**Task details**
In the material below, find each line that contains the word "have" and copy it.

'''

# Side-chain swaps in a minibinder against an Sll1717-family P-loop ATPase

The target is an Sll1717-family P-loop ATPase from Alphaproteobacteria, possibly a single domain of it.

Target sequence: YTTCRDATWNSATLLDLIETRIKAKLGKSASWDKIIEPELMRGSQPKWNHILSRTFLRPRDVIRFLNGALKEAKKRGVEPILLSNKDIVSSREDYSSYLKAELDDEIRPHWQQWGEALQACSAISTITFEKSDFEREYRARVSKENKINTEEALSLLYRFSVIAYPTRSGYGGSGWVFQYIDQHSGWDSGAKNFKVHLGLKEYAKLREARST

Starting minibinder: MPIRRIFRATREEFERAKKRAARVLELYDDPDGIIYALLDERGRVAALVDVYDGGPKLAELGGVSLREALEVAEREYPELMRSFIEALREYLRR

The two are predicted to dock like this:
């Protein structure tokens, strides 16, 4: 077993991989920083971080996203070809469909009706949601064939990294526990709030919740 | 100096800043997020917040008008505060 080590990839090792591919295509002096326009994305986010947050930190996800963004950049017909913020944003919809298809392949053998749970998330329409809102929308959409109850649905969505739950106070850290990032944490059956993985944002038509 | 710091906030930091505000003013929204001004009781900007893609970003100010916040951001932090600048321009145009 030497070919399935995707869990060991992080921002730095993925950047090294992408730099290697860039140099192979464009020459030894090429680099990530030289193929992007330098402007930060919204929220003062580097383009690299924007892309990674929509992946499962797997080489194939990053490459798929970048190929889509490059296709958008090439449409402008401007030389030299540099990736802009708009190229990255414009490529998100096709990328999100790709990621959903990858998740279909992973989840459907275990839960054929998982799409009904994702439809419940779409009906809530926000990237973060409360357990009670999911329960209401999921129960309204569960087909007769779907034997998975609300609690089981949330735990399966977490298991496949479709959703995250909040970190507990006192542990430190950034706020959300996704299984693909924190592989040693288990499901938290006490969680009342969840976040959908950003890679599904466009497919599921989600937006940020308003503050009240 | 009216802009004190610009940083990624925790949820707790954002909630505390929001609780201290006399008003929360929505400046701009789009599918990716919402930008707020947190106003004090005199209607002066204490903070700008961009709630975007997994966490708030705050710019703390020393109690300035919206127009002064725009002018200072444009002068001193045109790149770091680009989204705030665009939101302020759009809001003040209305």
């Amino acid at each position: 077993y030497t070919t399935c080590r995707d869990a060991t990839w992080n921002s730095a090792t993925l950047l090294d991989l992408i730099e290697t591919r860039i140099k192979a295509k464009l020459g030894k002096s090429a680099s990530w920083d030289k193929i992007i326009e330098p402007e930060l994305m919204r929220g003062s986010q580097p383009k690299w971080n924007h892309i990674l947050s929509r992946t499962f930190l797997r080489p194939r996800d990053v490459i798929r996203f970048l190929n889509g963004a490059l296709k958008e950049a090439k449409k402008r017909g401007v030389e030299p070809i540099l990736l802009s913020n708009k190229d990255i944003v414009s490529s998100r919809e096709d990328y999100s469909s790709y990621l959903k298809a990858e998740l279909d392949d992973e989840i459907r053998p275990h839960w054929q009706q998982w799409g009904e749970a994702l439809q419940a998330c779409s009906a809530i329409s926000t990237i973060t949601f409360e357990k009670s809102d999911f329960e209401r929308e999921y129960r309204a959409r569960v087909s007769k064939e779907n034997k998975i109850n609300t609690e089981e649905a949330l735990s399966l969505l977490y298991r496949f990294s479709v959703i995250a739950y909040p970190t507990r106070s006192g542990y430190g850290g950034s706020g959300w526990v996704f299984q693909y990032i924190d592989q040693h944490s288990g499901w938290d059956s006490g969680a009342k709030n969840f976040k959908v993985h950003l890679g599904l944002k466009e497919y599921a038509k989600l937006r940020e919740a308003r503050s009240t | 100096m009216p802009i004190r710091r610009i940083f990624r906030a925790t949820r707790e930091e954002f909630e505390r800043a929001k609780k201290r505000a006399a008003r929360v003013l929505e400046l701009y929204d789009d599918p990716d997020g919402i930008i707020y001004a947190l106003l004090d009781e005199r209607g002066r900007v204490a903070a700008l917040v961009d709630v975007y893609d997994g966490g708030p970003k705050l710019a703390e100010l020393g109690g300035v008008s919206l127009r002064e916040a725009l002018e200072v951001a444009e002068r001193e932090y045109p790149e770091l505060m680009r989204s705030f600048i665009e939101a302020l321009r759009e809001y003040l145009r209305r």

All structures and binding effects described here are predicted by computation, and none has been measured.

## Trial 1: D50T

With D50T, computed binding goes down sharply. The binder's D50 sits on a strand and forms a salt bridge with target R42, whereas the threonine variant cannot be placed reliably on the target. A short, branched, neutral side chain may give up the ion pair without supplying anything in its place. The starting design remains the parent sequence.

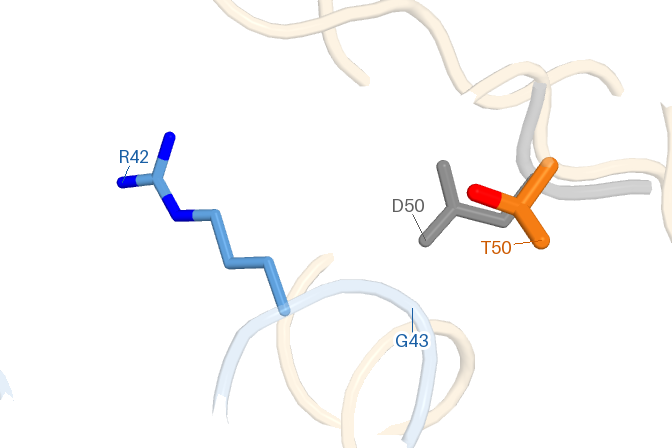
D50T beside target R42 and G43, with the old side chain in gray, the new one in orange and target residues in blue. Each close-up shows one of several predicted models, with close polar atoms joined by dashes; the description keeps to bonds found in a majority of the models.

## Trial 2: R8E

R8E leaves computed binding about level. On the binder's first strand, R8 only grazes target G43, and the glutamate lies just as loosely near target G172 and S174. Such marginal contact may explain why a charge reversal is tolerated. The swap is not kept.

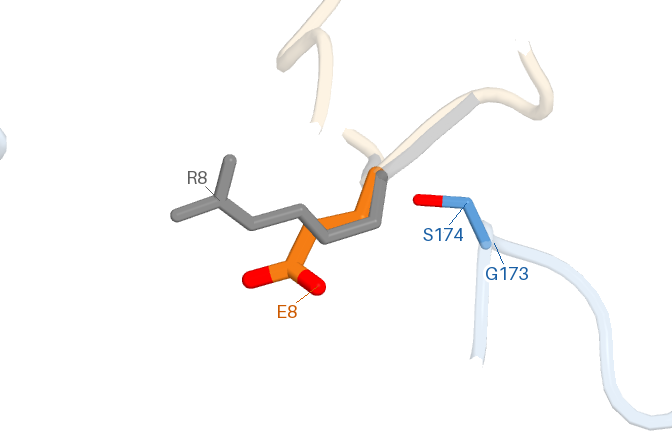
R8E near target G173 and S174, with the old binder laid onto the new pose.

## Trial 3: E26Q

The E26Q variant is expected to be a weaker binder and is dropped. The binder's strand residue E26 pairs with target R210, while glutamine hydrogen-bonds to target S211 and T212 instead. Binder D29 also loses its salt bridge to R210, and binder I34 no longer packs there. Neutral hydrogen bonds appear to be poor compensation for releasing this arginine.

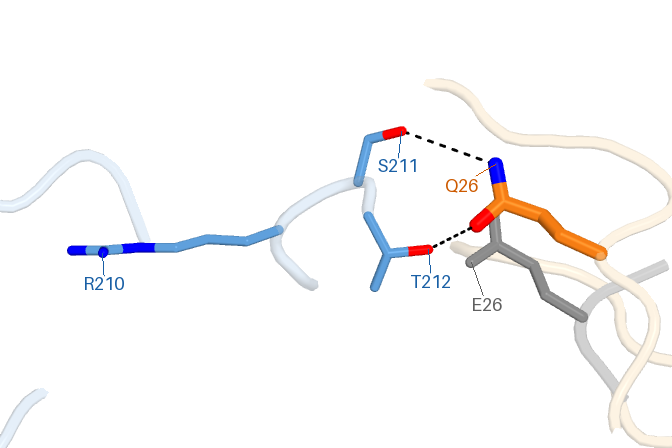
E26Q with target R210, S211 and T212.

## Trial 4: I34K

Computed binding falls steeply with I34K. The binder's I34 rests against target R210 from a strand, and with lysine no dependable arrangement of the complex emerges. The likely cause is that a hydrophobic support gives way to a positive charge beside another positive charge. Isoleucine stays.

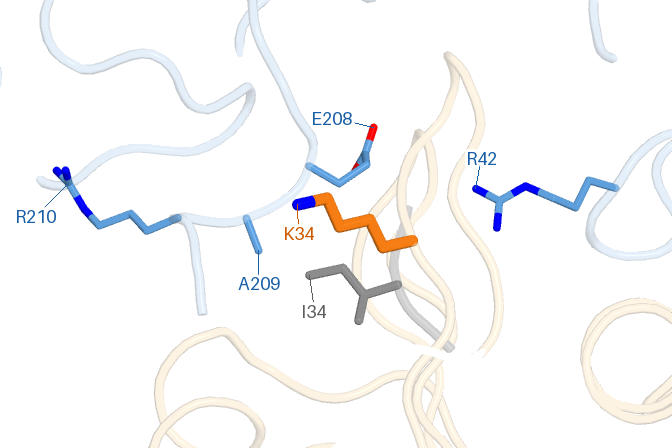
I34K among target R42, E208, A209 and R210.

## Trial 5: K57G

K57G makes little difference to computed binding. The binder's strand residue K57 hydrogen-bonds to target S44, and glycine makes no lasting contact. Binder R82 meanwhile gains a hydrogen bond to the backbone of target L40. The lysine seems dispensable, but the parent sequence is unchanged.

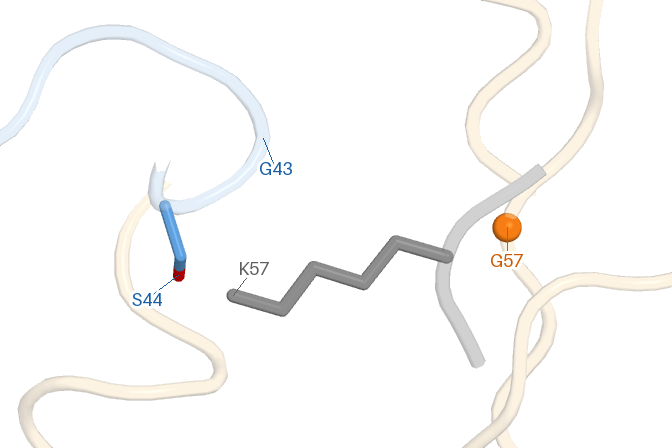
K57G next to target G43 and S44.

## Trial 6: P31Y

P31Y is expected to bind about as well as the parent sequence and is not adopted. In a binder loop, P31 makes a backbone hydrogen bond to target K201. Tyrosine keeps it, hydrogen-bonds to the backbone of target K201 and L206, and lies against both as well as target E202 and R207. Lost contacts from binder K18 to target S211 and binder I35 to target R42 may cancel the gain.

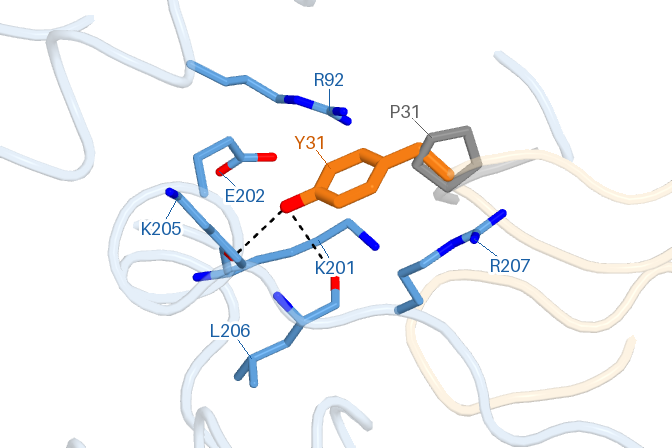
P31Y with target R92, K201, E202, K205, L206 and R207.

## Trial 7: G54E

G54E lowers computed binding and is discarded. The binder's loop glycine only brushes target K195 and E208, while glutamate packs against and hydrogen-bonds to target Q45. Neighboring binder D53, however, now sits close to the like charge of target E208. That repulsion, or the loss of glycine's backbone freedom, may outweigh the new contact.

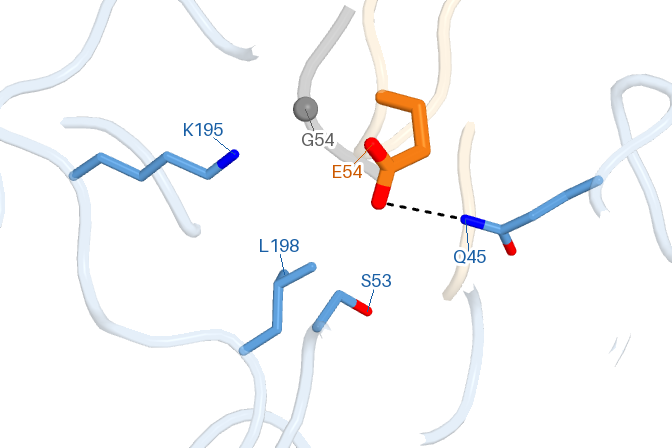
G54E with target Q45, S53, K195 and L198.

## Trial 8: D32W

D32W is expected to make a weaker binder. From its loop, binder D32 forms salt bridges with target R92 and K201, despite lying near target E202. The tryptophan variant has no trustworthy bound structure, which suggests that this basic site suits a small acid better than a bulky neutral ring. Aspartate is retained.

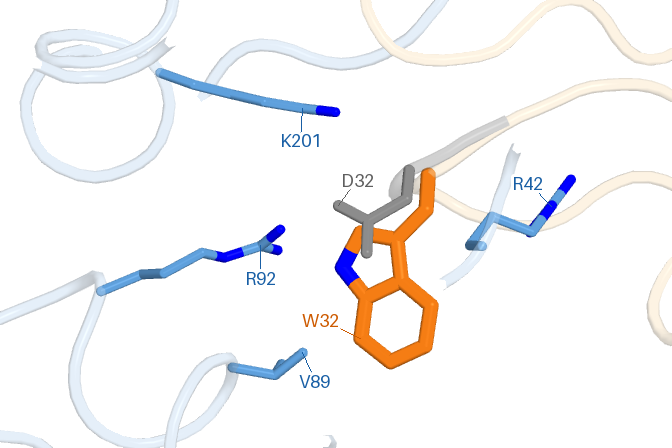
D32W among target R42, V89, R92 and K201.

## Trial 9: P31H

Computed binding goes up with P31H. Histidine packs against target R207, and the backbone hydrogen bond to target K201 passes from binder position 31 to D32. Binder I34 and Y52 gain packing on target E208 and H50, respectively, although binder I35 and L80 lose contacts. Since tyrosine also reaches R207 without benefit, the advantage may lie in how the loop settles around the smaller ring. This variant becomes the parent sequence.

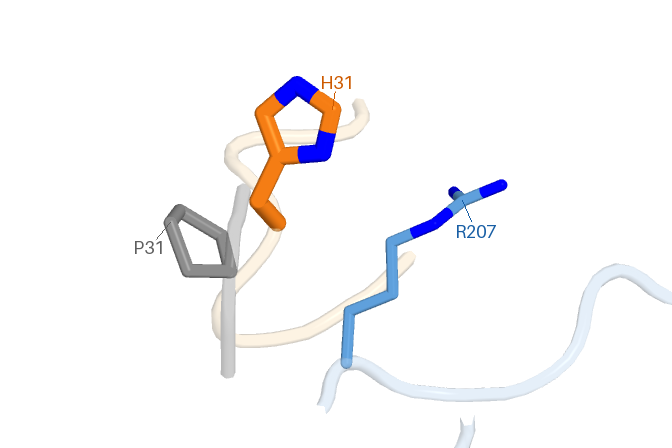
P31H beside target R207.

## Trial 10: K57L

'''
'''

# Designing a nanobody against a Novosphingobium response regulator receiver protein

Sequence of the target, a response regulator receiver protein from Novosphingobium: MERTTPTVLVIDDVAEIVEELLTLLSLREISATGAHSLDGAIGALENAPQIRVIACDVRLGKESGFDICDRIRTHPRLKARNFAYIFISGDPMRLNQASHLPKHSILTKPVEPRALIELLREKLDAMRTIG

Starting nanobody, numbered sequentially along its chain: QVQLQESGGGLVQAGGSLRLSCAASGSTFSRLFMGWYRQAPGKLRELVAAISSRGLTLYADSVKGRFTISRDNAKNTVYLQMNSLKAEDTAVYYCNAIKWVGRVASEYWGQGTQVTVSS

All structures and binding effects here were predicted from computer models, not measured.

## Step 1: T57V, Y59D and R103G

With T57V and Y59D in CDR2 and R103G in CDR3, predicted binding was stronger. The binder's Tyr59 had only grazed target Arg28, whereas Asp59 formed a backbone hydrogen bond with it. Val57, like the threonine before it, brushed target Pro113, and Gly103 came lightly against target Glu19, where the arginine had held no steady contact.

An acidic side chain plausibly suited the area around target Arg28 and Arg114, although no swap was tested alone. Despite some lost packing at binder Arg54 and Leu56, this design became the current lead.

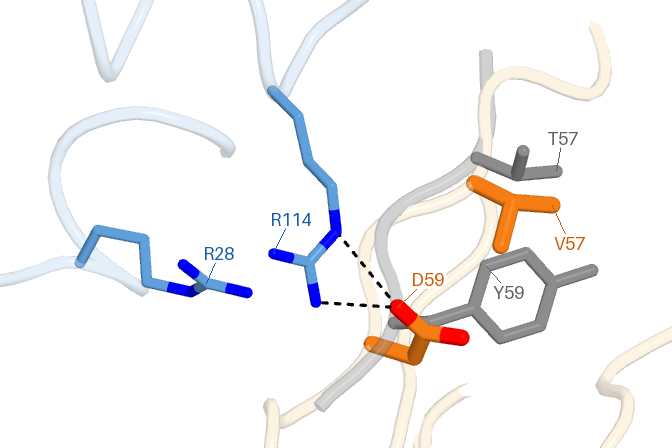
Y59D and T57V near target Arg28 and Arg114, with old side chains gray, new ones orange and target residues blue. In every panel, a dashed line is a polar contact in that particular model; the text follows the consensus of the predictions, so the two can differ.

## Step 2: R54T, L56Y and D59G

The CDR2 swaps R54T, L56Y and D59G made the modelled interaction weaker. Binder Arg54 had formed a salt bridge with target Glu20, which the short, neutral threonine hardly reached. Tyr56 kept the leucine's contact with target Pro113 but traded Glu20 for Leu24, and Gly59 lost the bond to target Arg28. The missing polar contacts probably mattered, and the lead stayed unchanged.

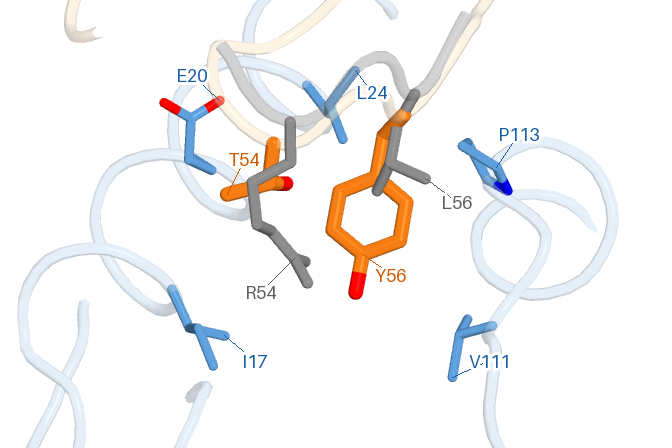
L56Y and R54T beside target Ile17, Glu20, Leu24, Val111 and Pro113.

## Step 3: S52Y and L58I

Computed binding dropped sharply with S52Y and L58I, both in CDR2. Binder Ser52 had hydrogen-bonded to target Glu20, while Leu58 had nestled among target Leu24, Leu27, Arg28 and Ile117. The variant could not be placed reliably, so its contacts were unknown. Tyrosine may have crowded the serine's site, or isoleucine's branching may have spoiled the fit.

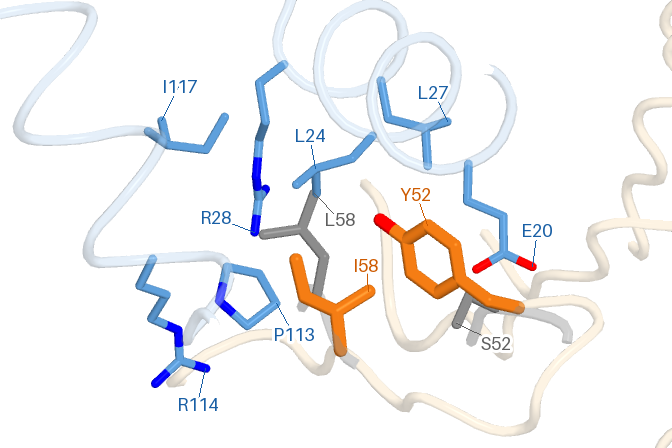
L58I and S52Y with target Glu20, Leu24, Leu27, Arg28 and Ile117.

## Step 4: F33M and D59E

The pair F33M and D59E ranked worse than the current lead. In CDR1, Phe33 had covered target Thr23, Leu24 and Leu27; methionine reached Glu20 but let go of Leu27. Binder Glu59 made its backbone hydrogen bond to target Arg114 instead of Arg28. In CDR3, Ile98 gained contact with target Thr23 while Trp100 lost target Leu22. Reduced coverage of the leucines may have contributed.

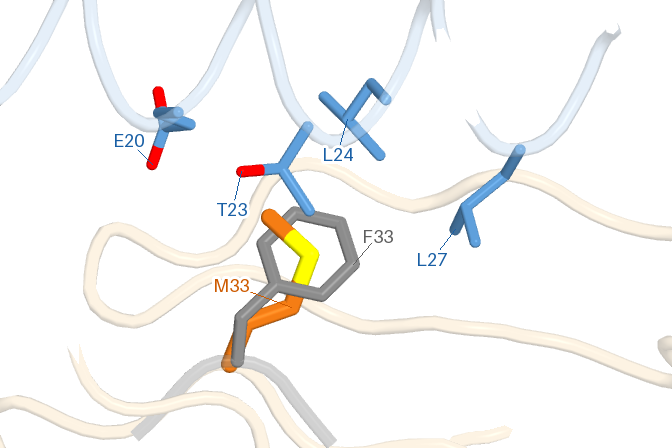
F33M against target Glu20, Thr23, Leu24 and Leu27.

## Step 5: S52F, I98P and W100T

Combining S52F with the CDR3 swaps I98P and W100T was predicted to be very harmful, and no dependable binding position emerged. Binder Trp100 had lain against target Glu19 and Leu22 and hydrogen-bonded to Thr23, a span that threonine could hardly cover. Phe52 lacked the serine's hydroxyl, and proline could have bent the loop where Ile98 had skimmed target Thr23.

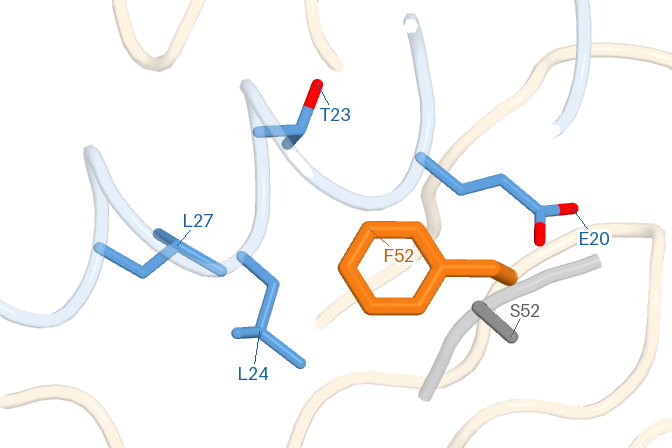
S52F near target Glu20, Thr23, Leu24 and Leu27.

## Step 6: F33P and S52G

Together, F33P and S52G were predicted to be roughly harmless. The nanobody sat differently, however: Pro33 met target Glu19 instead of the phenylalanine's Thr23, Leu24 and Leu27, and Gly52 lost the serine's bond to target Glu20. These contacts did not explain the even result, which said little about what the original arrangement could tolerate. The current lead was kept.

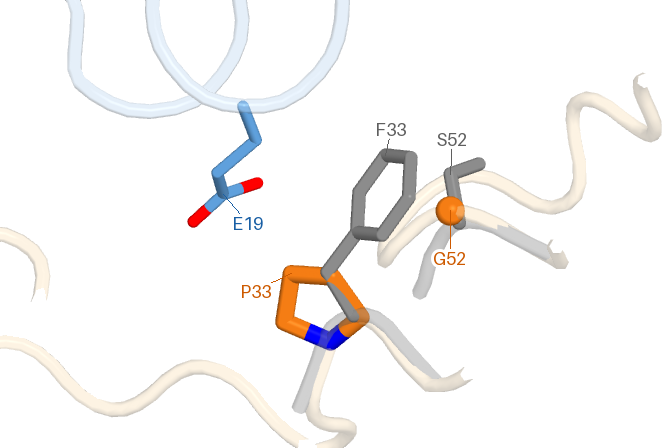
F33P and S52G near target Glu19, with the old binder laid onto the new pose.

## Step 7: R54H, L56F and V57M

'''

**Answer to this task**
Computed binding dropped sharply with S52Y and L58I, both in CDR2. Binder Ser52 had hydrogen-bonded to target Glu20, while Leu58 had nestled among target Leu24, Leu27, Arg28 and Ile117. The variant could not be placed reliably, so its contacts were unknown. Tyrosine may have crowded the serine's site, or isoleucine's branching may have spoiled the fit.
The pair F33M and D59E ranked worse than the current lead. In CDR1, Phe33 had covered target Thr23, Leu24 and Leu27; methionine reached Glu20 but let go of Leu27. Binder Glu59 made its backbone hydrogen bond to target Arg114 instead of Arg28. In CDR3, Ile98 gained contact with target Thr23 while Trp100 lost target Leu22. Reduced coverage of the leucines may have contributed.
Combining S52F with the CDR3 swaps I98P and W100T was predicted to be very harmful, and no dependable binding position emerged. Binder Trp100 had lain against target Glu19 and Leu22 and hydrogen-bonded to Thr23, a span that threonine could hardly cover. Phe52 lacked the serine's hydroxyl, and proline could have bent the loop where Ile98 had skimmed target Thr23.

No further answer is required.